PAINFUL TRUTHS


I don’t think about Sunnydale often, even though it was the sight of many of my most shining moments. Mostly because it was the sight of most of my really embarrassing disasters. We will not go into the Xander thing again. Just because he proved, in the long run, that he wasn’t a complete jerk, doesn’t mean I still have mushy feelings for him.

I’m way past that.

But when I do think of Sunnydale, I wonder about the people that, for a period of time, were the only ones I could talk to about the way things really were. And, for a while, I thought were my friends…the only real friends I ever had.

Not that they weren’t my friends…I mean, they were and probably still are. Friends hurt each other all the time, right? I mean look at how Xander treated Willow all of their lives. That’s friendship too, right? Not seeing? Not caring? Trampling over someone’s heart to get what you want…

There I go thinking about him again.

But it’s actually her I’m thinking about. I got an email from her today, asking me to tell Angel something about some big demon that might be headed our way. I didn’t ask why Buffy couldn’t kick a little demon ass and give us the day off, but I was tempted.

But something in Willow’s words, and this is so silly, I know, seemed sad. Not the desperate sad she was after Oz broke up with her because of the Xander debacle. Not the clingy, grabby sadness that she seemed consumed with back then, needing to make things the way they’d been before.

This was more a grown up sadness. One that hurt her clean through to the bone.

Ha! There’s an interesting phrase, isn’t it?

So I emailed Giles. I know he doesn’t check very often, and he hates to use the computer, but I also know that he does do some stuff on it, simply because I’ve received email from him. He can be a nice guy. But he really pisses me off.

Because, explain to me here, how a beautiful girl like me – the queen of Sunnydale – manages to attract the attentions of the school geek and a fledgling watcher but a girl like Willow – the other school geek – manages to snare the lead guitar in *the* local band, the school geek *and* the hottie librarian. I don’t get that at all. I mean, where is the justice in the world?

I mentioned that Giles is way in love with Willow, right? Because, without knowing that, this doesn’t make any sense. At first, when I’d watch them, I thought it was just that whole “she’s just like I was when I was a boring child” thing, but then as I got more involved in the group, I realized that he had a full-fledged thing for her.

We’re talking all out, ga-ga, way into Miss Willow. He has this picture on his desk in the library…well, when there was still a library - and it’s of the whole gang back when we used to be a gang, when we all used to be friends and one day, while I was looking for Wesley, I walked into his office and he was staring at it.

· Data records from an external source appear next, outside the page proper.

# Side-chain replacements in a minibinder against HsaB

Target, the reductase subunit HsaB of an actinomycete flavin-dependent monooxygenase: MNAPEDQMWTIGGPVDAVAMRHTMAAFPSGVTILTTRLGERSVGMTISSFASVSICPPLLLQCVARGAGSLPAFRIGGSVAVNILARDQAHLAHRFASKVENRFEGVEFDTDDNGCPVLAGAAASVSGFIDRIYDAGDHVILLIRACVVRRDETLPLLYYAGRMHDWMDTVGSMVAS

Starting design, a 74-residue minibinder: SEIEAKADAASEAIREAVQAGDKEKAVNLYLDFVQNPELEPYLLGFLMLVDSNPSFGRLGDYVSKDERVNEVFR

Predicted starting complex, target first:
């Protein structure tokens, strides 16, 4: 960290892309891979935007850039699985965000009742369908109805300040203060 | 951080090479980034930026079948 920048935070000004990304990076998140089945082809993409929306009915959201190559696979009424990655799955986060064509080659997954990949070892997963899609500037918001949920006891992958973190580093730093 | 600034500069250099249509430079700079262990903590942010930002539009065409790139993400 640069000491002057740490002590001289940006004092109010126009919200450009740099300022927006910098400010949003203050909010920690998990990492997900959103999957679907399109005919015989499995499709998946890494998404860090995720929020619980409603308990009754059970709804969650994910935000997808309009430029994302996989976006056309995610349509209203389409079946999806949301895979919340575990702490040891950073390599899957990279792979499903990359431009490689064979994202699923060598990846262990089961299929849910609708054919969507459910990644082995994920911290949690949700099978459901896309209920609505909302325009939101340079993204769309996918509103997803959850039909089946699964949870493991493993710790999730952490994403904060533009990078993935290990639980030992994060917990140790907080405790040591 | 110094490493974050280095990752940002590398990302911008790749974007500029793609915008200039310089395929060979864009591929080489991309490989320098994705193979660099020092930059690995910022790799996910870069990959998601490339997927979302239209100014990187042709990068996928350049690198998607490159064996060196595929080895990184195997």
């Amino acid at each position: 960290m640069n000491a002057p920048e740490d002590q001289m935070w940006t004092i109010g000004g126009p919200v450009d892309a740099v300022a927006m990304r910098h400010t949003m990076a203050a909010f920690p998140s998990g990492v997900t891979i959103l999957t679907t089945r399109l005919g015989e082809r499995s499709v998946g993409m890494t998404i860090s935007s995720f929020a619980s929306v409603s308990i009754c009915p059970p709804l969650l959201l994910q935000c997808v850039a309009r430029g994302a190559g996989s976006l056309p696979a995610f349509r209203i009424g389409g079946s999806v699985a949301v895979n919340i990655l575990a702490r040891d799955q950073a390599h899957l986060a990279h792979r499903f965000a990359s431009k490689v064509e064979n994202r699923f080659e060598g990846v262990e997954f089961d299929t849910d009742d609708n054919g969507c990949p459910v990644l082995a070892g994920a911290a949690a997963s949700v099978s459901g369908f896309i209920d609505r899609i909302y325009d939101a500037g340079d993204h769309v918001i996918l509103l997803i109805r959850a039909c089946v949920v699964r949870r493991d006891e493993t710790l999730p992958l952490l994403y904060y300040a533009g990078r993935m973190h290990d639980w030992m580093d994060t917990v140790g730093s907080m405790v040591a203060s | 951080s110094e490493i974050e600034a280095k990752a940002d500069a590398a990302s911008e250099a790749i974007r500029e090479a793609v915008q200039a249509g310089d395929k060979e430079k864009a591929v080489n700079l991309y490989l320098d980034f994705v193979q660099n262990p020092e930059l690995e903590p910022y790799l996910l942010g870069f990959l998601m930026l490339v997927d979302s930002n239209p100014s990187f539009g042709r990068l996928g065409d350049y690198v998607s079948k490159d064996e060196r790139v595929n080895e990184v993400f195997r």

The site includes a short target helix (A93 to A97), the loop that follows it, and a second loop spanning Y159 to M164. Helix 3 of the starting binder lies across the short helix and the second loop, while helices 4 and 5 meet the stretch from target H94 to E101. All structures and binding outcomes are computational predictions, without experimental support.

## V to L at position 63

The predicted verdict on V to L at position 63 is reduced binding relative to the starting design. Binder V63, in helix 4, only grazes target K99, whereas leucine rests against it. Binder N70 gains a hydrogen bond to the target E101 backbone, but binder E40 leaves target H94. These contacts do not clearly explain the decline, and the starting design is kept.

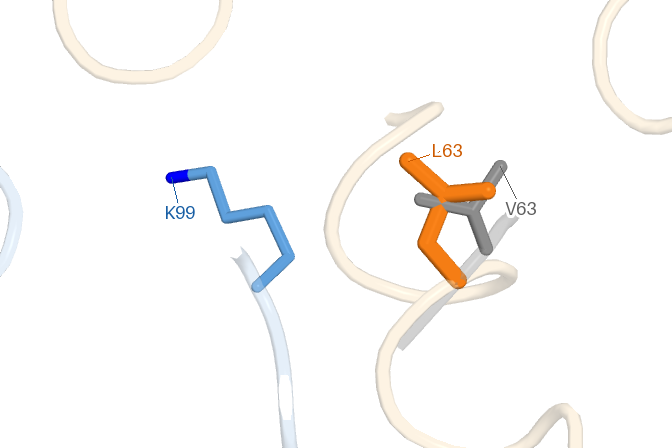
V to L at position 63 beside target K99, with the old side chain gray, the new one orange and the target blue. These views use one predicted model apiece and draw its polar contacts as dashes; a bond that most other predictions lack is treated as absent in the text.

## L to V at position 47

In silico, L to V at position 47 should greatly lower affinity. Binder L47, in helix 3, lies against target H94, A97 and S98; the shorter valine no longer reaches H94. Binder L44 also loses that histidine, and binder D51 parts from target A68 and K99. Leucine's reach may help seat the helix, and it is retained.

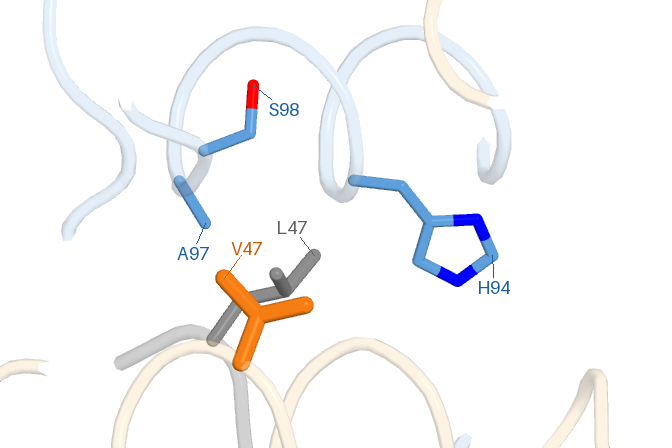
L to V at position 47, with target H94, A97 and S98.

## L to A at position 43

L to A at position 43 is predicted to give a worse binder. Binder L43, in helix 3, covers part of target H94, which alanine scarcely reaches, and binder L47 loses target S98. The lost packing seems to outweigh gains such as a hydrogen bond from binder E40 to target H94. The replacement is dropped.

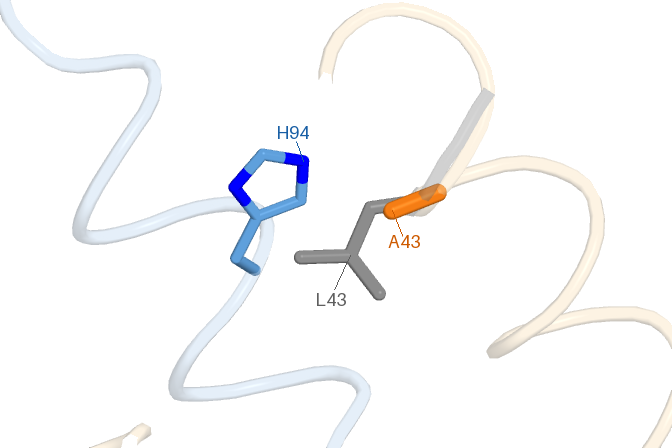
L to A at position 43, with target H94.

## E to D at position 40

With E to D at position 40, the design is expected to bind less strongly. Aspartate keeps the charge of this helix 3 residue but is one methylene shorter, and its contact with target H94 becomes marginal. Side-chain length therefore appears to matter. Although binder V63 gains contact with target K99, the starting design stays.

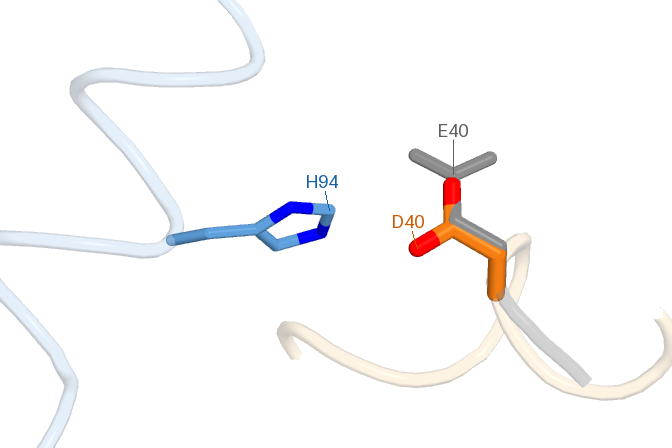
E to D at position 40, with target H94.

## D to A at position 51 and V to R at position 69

At first, I thought, Buffy. I mean, she’s his Slayer, she’s the one everyone lusts after, right? Every guy loves that tortured romance, one true love thing, sure that they can be the one to replace Angel in her heart or die trying. But then he raised his hand and just traced Willow’s face with his finger, and the look in his eyes…well, I’ve seen that look before, and it never means anything good.

It’s the way Willow used to look at Xander.

That whole smitten thing. Which I so don’t understand. I mean, when I like a guy, I pursue. It’s the way of the jungle.

Not that either of them would last a day in the jungle. Heck, I don’t know that they’d even manage to last a day in a zoo.

Speaking of Willow, which I usually don’t do, bad memories and all, back to her email. I asked Giles, and he told me about Oz and how concerned he was for Willow, and how they were all doing everything they could to help her.

Sunnydale translation: Willow was heartbroken, we were sick of her whining, something went horribly wrong, everything is all right now. But it wasn’t what he said; it was the way he said it. Because I’m guessing, whatever big whammy Willow pulled on the gang, Giles got the worst of it.

Because you always hurt the ones you love, right? And she loves him and doesn’t want to…or won’t admit it. She’s smack-dab in the middle of love with him and can’t admit it to herself because she’s too blind to see. Or too stupid to notice. Or other derogatory things that I’m not going to say because then someone might think I was bitter.

Which I’m not. I’m so far over Xander Harris; I don’t even remember what he looks like.

So the rest of us, even those of us not on the Hellmouth, have to suffer through their silence, enduring the shy looks, the soft touches, the worried emails, the drunken phone calls…Okay, there haven’t been any of those, except from Doyle, but a girl can dream for something to liven up her life, can’t she?

It’s nice being away from it all, not having to watch the daily grind, not having to pretend not to see. Of course, when it’s crunch time, and one of them calls, I have to pretend that I know nothing. And, if – by some Hellmouthy chance - anything comes of this, I’ll have to pretend to be surprised and act all shocked and everything.

And it’s a good thing I’m a great actress.

Because that’s going to be an Oscar worthy moment.